The skin of cattle seems to suffer more than that of other animals in connection with the ingestion of poisons. In starved or very low conditioned animals, eruptions are met with which may be in the form of a simple erythema, a hæmorrhagic extravasation in spots, or an eruption on the end of the tail in the form of epidermic concretions or pustules (impetigo). Among the vineyards it is common to find an eruption with papules and vesicles on the lips, fore legs and udder of cows which were fed on the succulent young shoots and leaves of the grape vine. In cases of this disease, Railliet and Moreau have found a great number of the silky trombidium larvæ (harvest bug), and accordingly attribute the affection exclusively to their attacks. The growth of the vine on the warmest and sunniest exposures, the most favorable to the propagation of this acarus, gives much support to this conclusion.

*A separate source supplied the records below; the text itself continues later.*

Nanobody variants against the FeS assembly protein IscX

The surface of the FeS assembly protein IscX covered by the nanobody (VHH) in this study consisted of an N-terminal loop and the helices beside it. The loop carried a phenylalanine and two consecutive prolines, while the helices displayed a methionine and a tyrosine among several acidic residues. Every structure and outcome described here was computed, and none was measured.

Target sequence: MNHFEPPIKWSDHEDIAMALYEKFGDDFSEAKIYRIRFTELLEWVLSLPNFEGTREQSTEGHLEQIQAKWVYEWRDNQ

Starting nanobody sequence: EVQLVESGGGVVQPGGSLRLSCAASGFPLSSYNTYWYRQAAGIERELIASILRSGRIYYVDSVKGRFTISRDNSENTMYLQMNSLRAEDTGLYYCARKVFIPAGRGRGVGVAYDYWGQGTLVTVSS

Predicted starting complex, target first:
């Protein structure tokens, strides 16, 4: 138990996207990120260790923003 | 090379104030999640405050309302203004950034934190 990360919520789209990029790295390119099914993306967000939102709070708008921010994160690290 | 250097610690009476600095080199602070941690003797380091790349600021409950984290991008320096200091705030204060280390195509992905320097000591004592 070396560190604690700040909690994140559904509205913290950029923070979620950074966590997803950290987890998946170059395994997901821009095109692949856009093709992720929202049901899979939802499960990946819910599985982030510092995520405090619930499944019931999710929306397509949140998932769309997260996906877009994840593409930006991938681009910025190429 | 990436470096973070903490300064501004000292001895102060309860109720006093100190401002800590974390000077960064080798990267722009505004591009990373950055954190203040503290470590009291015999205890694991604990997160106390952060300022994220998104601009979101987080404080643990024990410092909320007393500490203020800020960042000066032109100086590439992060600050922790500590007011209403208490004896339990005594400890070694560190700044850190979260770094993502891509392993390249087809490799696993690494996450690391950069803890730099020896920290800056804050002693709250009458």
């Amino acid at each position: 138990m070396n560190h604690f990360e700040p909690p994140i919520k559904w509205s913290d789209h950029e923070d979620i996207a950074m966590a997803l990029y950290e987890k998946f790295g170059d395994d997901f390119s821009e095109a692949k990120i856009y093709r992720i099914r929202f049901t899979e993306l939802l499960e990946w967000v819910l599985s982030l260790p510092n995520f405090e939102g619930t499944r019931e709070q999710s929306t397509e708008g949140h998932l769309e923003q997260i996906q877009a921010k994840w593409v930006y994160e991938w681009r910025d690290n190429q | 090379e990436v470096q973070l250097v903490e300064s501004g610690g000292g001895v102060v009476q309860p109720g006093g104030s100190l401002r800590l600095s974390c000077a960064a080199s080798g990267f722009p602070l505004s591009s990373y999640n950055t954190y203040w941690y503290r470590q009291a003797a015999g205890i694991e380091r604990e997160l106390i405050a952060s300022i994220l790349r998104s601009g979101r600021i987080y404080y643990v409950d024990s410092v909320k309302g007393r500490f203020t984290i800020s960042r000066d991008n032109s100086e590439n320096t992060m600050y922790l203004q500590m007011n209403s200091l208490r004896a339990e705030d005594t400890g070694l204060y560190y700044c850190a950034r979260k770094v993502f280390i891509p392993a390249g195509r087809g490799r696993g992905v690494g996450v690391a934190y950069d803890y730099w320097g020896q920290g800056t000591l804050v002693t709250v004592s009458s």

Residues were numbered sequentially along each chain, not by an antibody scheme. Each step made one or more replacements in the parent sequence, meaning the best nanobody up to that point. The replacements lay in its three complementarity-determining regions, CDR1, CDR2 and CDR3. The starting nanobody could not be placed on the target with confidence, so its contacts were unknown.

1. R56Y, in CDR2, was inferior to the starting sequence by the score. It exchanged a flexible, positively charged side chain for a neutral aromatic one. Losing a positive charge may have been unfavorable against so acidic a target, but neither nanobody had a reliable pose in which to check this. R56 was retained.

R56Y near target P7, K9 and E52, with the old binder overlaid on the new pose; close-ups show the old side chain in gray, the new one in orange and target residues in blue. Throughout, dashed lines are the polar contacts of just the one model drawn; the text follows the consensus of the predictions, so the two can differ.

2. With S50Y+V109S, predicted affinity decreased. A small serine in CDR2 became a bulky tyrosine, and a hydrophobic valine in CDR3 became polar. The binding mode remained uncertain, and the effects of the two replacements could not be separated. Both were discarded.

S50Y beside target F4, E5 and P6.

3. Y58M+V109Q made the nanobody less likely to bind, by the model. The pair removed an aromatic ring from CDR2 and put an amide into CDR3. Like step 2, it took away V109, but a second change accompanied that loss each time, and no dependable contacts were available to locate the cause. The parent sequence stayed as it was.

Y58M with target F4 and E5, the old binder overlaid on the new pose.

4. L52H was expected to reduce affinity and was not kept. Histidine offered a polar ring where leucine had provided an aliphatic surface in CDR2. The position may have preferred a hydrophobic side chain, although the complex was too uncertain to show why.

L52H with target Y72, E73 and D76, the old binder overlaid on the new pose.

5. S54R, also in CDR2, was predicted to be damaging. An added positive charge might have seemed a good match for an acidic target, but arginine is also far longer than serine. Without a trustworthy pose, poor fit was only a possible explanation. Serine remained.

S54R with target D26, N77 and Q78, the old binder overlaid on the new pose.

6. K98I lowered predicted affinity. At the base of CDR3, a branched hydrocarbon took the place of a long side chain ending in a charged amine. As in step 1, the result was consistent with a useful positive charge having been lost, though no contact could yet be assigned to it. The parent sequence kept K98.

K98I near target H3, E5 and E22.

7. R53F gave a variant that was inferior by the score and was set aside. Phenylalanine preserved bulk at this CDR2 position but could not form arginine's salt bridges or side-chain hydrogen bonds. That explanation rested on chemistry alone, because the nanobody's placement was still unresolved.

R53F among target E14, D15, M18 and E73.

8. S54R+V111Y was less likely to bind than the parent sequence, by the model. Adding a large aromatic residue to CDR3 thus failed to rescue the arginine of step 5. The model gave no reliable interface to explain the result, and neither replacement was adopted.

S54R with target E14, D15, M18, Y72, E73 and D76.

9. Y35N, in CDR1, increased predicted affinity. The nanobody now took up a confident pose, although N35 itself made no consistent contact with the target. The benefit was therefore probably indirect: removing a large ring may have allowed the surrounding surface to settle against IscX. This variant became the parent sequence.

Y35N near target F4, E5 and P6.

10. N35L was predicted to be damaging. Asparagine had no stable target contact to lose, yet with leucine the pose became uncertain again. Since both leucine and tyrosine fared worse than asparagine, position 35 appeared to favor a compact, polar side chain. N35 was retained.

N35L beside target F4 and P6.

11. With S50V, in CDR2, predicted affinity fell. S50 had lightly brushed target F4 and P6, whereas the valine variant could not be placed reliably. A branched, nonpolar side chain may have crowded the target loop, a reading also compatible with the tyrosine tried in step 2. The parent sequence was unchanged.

Malt or Potato Eczema. On the continent of Europe where potatoes are largely used for distillation and the production of starch, herds of cattle are fed often almost exclusively on the refuse or marc, and in such herds an eczematous eruption of the legs and exceptionally of the body is a familiar occurrence.

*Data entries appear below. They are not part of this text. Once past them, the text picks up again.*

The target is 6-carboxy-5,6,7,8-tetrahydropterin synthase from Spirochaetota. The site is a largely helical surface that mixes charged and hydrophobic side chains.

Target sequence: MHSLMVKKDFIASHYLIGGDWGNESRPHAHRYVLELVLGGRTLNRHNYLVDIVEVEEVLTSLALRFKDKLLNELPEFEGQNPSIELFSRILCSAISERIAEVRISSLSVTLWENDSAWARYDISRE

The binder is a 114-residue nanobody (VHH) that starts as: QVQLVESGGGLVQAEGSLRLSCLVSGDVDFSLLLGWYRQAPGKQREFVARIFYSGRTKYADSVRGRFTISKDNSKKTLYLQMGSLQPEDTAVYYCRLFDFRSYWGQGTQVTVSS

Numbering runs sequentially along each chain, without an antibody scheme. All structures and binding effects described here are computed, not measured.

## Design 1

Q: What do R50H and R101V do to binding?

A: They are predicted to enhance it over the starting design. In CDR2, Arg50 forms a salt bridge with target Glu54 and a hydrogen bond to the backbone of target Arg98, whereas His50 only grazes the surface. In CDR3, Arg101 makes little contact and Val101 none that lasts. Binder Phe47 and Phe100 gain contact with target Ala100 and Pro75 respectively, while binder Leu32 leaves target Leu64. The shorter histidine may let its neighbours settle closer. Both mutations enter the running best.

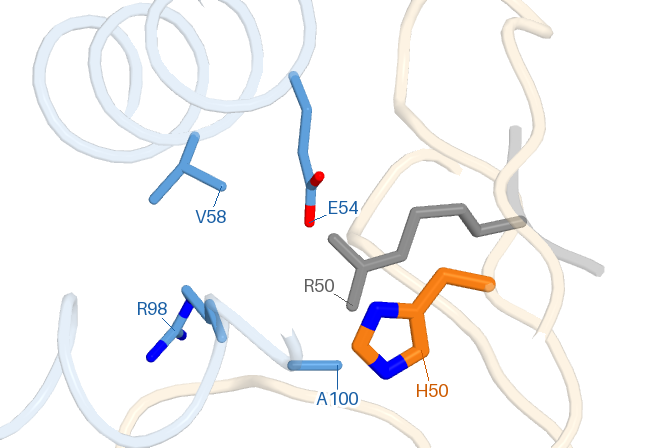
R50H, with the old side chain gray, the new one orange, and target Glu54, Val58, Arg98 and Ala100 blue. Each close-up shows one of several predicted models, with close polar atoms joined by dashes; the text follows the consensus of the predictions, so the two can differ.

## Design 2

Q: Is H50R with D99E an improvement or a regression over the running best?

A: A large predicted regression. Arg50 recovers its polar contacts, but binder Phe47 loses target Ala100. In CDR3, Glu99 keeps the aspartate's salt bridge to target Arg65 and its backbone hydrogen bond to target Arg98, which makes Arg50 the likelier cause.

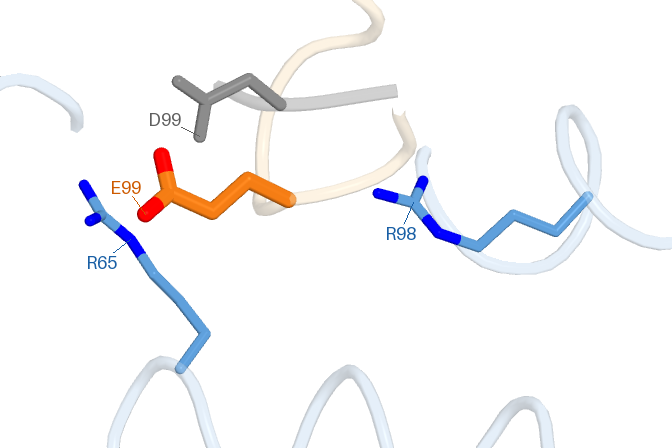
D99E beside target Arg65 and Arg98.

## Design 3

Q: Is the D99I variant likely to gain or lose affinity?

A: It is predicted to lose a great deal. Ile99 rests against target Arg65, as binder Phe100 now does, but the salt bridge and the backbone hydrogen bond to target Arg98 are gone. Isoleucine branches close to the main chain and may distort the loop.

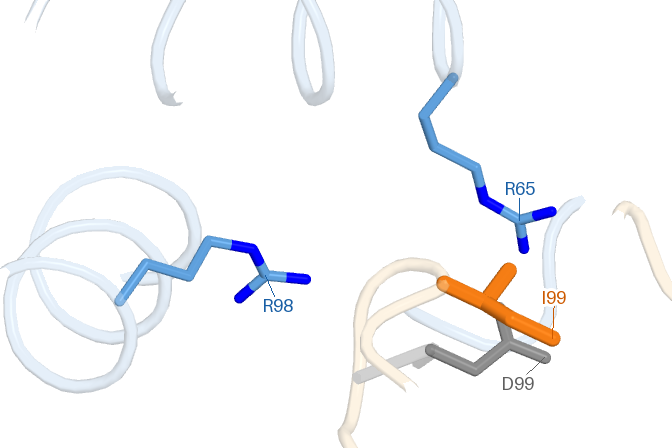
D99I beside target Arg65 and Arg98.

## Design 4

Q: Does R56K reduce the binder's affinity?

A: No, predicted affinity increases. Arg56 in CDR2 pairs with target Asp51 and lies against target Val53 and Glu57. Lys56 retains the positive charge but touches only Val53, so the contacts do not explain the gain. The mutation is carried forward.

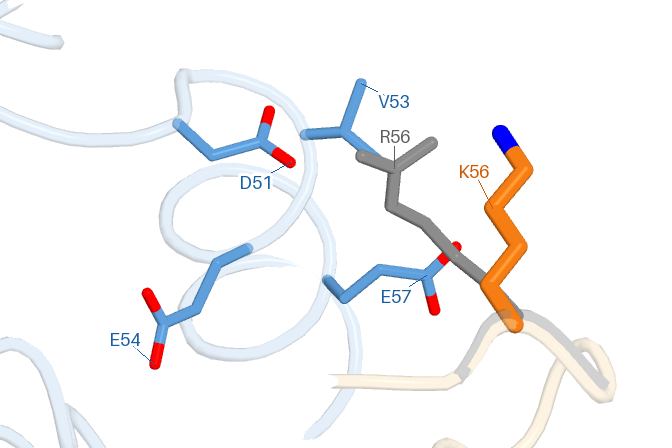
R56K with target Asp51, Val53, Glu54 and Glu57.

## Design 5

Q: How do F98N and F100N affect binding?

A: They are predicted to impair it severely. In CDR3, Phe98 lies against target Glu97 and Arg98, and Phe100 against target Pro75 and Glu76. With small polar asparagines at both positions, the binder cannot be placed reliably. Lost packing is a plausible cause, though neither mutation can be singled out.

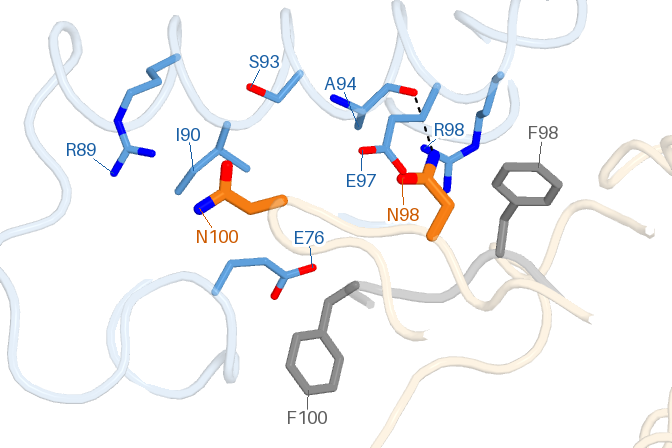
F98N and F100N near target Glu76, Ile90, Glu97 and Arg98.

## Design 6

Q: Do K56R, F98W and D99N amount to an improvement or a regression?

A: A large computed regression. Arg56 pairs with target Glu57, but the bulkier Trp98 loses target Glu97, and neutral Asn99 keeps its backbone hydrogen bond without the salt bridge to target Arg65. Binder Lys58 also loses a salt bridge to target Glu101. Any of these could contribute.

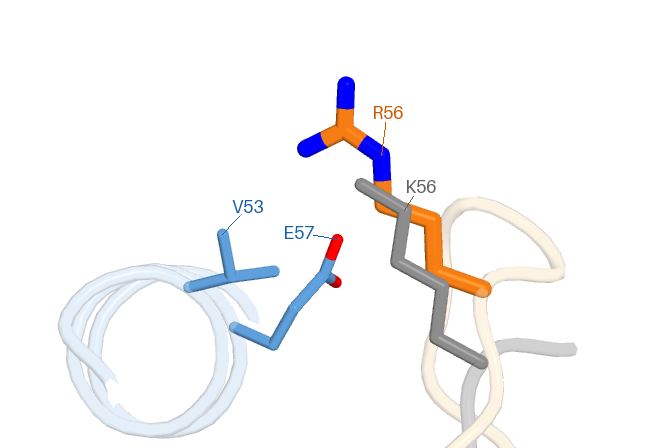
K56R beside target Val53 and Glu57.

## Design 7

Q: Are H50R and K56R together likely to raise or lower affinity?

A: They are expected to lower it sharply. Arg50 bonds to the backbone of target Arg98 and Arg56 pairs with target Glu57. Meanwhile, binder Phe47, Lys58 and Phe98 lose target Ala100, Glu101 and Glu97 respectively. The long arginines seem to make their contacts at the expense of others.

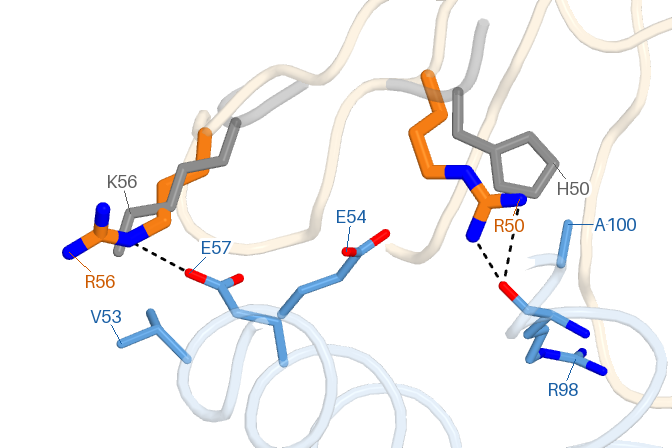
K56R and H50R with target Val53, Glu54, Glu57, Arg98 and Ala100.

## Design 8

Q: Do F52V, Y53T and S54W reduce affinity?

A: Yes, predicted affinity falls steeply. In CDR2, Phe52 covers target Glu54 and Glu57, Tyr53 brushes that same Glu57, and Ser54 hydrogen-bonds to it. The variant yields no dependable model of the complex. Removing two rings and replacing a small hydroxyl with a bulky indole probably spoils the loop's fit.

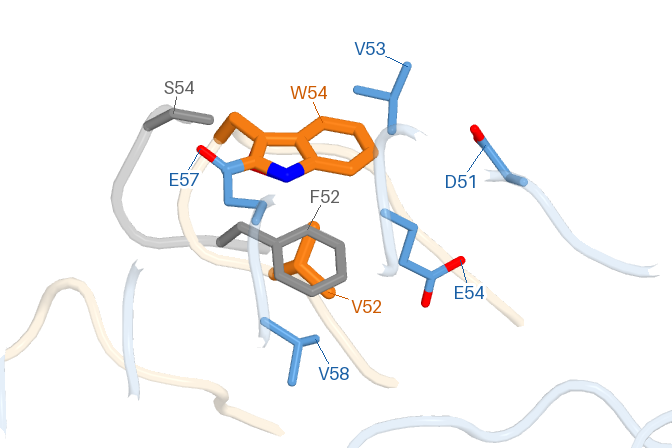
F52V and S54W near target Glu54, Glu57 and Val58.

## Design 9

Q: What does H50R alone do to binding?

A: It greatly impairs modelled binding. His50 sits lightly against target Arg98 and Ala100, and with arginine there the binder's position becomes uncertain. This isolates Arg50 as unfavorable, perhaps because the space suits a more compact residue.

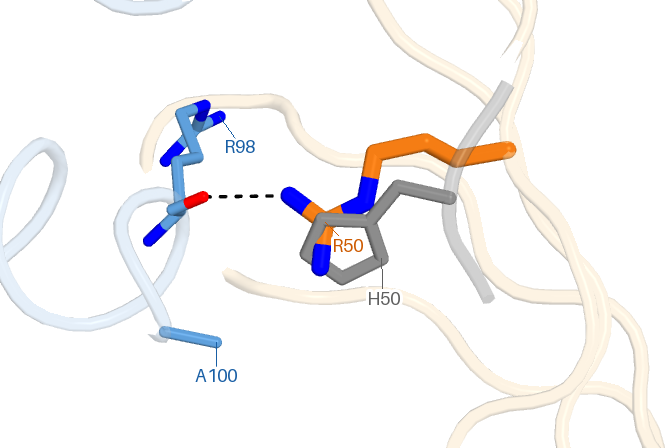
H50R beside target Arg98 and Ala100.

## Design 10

Causes. The disease has been definitely traced to an exclusive dietary on potato marc, and still more so to the skins, to tubers rendered green by exposure to the sun, and to the distillery potato refuse which has undergone fermentation. Thus 80 litres of the pulp daily without dry food will determine a violent attack in the animal consuming it, while the animal consuming 40 litres has it much milder (Friedberger and Fröhner). It attacks animals living in the best conditions of cleanliness and pure air, and the essentially toxic quality of the cause may be deduced from the fact that newly bought animals, which are not yet habituated to it suffer the most, that fattening cattle are the common victims, while work oxen which perspire more freely and milch cows escape, yet calves fed upon their milk may suffer from diarrhœa and infants from a cutaneous eruption (Johné). The poison it is to be inferred is eliminated in the milk. Similar examples of the protecting of the milch animal by elimination of the poison through the milk are found in bean trefoil (cytisus) which poisons the milk while proving harmless to the goat which yields it, and the poison of milk sickness which is deadly to cattle which are not giving milk, and harmless to the milch cow, yet deadly to those that consume her milk.